Macérations

J’aime bien acheter des choses (je suis une fille très matérialiste) (c’est la faute à la société). Mais je n’aime pas les gens (bon, vous braquez pas, de loin, ça va). Du coup, ça pose comme un problème.

Parce qu’en général, pour acheter des choses, il faut sortir de sa tanière et aller dans la rue (c’est très désagréable, la rue). Il faut affronter l’adversité, se purger de ses peurs et les dominer. Très cathartique, comme processus. Mais je n’ai pas toujours envie d’affronter :

  • Les vendeuses (”Vous avez besoin d’aide ?” “Non-merci-je-ne-fais-que-regarder.”)
  • Les acheteuses (”Roh, il est sympa ce haut ! Vous me le passerez, après ?” “Heu, c’est-à-dire que c’est à moi.” “Oh.”)
  • La foule anonyme des trottoirs (ça ne devient personnel que quand on est dans le magasin. Surtout quand cette pouffiasse emporte pour l’essayer le machin que j’ai reposé à regret)
  • Les vêtements trop petits/trop grands/trop colorés ou déjà vendus
  • Les chaussures déjà vendues (est-ce ma faute si nous faisons toutes du 38?)

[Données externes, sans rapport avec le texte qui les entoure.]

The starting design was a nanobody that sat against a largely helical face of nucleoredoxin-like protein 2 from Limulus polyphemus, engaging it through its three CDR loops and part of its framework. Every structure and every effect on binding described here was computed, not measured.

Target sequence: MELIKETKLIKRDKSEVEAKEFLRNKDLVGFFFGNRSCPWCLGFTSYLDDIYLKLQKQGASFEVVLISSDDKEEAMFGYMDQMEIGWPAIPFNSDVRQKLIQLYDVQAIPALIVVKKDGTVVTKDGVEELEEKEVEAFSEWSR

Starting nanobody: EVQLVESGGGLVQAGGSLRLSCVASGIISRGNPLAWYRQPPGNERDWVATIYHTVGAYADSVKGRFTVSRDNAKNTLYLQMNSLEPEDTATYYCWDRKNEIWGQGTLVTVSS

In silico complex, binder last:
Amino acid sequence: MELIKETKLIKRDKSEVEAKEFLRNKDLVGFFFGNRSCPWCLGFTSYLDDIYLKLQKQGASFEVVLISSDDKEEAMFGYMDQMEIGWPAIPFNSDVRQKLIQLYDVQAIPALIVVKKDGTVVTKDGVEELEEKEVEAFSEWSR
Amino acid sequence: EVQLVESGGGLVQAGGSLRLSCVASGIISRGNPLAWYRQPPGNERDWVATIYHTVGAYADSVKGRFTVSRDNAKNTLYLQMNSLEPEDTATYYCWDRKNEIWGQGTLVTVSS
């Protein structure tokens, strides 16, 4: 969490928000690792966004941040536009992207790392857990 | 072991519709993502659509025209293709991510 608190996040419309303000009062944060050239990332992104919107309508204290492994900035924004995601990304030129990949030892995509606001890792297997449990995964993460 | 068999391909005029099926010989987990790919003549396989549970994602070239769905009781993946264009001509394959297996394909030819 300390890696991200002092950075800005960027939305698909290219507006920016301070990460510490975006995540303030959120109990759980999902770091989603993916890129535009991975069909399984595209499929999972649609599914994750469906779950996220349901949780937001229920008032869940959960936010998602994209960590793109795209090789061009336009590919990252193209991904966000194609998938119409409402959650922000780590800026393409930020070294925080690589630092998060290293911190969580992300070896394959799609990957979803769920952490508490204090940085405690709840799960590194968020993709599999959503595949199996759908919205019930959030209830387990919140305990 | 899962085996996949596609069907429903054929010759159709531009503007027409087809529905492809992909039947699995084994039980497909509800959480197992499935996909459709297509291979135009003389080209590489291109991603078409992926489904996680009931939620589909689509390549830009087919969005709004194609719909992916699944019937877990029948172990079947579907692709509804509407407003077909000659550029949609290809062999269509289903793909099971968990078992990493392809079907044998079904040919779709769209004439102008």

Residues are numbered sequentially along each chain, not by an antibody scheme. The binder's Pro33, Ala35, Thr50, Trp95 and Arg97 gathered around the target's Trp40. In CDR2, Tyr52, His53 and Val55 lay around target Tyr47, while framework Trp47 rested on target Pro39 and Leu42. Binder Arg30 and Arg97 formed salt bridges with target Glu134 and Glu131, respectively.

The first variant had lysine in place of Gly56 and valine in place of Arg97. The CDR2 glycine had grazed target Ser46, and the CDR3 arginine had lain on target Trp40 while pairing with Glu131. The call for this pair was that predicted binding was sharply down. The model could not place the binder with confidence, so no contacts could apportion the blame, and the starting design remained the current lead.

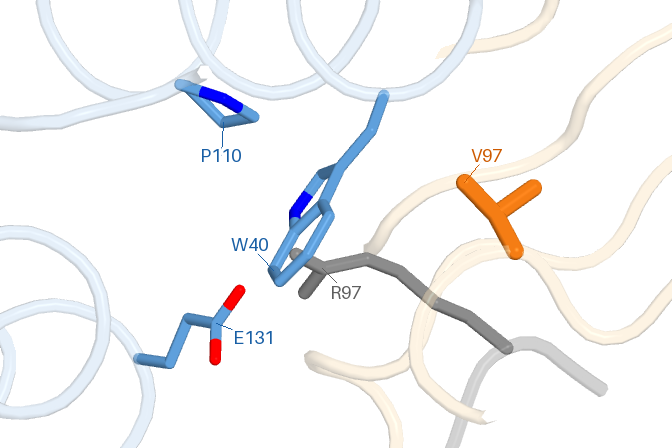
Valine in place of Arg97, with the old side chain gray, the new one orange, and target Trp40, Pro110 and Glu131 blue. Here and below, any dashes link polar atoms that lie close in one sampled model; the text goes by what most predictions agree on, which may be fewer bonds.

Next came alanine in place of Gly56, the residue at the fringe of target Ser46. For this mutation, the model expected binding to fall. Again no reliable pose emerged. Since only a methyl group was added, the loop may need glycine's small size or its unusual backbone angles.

Acheter des choses est un calvaire, mais que ne ferai-je pas pour un peu de satisfaction immédiate ? (Bonne question, à vrai dire)

Du coup, prise par la frustration de l’absence de la taille de chaussures souhaitée, je tente l’achat en ligne. Il y a toutes sortes davantage à acheter en ligne. Déjà, on ne sort pas de chez soi. Ensuite. Euh. On relativise ?

Le problème, c’est qu’il faut attendre la livraison. Et ça dure un peu. Voire beaucoup.

L’attente dure.

Dure.

Dur.

Si mon colis n’arrive pas lundi, je saute par la fenêtre.

Edith : roh, Facteur, tu es un ange.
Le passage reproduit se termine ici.